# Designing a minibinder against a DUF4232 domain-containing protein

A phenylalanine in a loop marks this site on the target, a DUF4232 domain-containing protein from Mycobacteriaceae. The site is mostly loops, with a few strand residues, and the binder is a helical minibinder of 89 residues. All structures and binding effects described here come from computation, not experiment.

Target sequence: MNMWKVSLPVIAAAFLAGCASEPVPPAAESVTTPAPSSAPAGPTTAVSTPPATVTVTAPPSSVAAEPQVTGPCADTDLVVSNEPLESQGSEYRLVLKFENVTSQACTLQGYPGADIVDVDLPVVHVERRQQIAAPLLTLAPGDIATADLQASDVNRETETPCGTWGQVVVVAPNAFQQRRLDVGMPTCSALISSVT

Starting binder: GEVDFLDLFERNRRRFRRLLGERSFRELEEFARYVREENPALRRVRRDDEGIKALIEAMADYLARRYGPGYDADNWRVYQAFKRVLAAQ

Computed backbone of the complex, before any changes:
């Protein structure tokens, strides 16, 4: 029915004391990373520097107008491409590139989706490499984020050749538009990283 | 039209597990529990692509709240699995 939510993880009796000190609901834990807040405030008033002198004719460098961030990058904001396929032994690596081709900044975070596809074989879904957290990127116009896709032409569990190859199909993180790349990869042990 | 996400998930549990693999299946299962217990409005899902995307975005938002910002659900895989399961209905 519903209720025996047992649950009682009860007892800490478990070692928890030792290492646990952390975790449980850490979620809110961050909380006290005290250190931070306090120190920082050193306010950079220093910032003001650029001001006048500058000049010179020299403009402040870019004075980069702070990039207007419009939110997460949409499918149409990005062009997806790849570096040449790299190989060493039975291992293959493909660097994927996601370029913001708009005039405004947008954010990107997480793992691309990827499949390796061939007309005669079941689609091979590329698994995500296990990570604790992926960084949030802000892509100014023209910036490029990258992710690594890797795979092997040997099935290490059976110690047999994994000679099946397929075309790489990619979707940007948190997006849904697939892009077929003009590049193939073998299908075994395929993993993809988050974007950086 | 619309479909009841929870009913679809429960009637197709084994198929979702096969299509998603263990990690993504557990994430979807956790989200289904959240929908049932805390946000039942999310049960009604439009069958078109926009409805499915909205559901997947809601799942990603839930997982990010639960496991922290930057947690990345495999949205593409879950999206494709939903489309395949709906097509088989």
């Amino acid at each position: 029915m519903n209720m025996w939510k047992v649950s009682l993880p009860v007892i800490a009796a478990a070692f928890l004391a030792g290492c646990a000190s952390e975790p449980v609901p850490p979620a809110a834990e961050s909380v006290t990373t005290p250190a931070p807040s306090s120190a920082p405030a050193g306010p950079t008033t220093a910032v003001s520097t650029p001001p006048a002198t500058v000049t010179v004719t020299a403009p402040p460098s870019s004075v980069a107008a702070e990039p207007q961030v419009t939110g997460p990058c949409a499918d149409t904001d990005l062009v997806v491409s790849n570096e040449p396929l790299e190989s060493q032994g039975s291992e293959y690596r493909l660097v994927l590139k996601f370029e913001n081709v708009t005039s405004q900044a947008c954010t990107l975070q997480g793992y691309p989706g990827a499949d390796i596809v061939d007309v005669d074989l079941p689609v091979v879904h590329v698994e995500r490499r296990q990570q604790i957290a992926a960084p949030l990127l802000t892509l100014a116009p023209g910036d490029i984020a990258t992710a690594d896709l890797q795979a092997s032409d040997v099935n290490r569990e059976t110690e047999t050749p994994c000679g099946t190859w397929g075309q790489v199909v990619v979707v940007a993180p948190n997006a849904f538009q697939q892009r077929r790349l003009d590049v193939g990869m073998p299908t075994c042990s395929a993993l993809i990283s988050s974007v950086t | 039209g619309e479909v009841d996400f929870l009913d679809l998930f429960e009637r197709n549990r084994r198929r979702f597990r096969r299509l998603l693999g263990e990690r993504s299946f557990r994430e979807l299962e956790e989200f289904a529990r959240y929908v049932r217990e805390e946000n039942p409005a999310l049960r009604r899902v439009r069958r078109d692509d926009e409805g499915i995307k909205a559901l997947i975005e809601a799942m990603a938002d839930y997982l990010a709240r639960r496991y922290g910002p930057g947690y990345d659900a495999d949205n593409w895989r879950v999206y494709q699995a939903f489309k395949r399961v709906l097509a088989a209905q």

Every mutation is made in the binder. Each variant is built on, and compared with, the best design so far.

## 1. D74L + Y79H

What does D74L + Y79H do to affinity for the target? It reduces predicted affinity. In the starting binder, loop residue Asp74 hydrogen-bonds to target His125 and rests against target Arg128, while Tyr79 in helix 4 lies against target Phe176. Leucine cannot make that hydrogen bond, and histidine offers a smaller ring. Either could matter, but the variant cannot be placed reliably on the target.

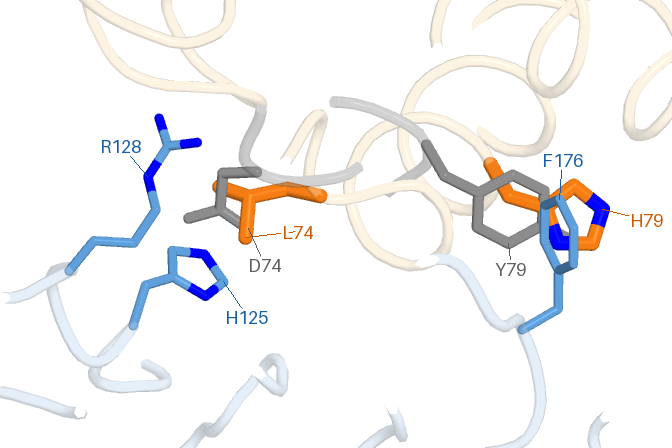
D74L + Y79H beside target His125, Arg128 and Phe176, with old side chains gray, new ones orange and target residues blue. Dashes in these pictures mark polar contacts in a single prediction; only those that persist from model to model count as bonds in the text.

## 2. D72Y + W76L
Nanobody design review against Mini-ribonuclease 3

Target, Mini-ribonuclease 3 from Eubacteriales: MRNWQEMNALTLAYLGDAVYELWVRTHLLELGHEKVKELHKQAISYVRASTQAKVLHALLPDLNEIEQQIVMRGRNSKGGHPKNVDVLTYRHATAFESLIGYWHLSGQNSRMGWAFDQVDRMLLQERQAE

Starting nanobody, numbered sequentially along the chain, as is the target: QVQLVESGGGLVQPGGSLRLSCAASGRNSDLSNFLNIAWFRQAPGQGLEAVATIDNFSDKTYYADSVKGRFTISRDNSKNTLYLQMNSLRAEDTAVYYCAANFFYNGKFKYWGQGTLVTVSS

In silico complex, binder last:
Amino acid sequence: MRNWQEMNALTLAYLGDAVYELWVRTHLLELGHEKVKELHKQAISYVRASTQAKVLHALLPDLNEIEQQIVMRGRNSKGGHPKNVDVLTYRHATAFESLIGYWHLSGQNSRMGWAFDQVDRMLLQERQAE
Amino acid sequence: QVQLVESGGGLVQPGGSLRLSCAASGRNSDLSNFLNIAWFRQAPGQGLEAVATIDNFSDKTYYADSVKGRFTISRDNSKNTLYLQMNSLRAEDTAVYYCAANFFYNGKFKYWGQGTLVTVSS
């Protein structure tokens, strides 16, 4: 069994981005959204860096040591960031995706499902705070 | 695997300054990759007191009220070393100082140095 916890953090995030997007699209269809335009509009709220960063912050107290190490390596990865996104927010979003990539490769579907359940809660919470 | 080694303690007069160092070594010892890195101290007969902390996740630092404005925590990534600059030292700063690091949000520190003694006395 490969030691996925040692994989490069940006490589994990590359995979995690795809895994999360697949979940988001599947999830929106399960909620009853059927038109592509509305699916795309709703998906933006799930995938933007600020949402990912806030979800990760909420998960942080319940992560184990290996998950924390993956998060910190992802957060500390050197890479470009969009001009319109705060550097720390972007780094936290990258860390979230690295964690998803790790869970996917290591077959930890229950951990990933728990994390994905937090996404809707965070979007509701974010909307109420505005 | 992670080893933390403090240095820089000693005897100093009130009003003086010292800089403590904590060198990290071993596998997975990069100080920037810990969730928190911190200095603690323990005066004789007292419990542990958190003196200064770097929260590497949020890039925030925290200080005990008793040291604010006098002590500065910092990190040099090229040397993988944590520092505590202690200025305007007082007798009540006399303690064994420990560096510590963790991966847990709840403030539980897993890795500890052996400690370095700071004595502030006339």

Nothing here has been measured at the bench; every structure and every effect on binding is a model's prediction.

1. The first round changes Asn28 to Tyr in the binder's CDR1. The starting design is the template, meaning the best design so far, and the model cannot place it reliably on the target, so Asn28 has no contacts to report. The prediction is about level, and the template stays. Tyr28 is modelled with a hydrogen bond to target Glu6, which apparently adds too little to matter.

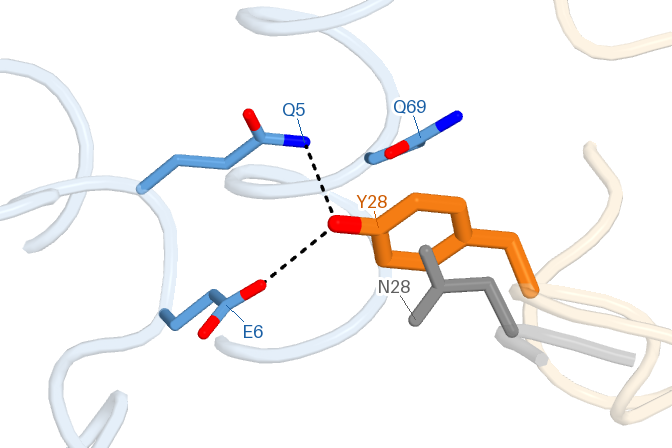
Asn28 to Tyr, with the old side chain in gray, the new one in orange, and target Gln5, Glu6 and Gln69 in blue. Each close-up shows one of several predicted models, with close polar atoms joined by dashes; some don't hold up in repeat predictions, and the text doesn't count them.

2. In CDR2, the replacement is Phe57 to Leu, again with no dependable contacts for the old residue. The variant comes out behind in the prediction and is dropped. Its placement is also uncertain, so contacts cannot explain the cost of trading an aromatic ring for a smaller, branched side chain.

□ □ □ □

[WORK TO BE COMPLETED] Scan the entries above for the line containing "acid at each", and copy it and all lines after it exactly, down to and including the line containing "## 1. D74L + Y79H".

[RESULT OF THE TASK]
């Amino acid at each position: 029915m519903n209720m025996w939510k047992v649950s009682l993880p009860v007892i800490a009796a478990a070692f928890l004391a030792g290492c646990a000190s952390e975790p449980v609901p850490p979620a809110a834990e961050s909380v006290t990373t005290p250190a931070p807040s306090s120190a920082p405030a050193g306010p950079t008033t220093a910032v003001s520097t650029p001001p006048a002198t500058v000049t010179v004719t020299a403009p402040p460098s870019s004075v980069a107008a702070e990039p207007q961030v419009t939110g997460p990058c949409a499918d149409t904001d990005l062009v997806v491409s790849n570096e040449p396929l790299e190989s060493q032994g039975s291992e293959y690596r493909l660097v994927l590139k996601f370029e913001n081709v708009t005039s405004q900044a947008c954010t990107l975070q997480g793992y691309p989706g990827a499949d390796i596809v061939d007309v005669d074989l079941p689609v091979v879904h590329v698994e995500r490499r296990q990570q604790i957290a992926a960084p949030l990127l802000t892509l100014a116009p023209g910036d490029i984020a990258t992710a690594d896709l890797q795979a092997s032409d040997v099935n290490r569990e059976t110690e047999t050749p994994c000679g099946t190859w397929g075309q790489v199909v990619v979707v940007a993180p948190n997006a849904f538009q697939q892009r077929r790349l003009d590049v193939g990869m073998p299908t075994c042990s395929a993993l993809i990283s988050s974007v950086t | 039209g619309e479909v009841d996400f929870l009913d679809l998930f429960e009637r197709n549990r084994r198929r979702f597990r096969r299509l998603l693999g263990e990690r993504s299946f557990r994430e979807l299962e956790e989200f289904a529990r959240y929908v049932r217990e805390e946000n039942p409005a999310l049960r009604r899902v439009r069958r078109d692509d926009e409805g499915i995307k909205a559901l997947i975005e809601a799942m990603a938002d839930y997982l990010a709240r639960r496991y922290g910002p930057g947690y990345d659900a495999d949205n593409w895989r879950v999206y494709q699995a939903f489309k395949r399961v709906l097509a088989a209905q």

Every mutation is made in the binder. Each variant is built on, and compared with, the best design so far.

## 1. D74L + Y79H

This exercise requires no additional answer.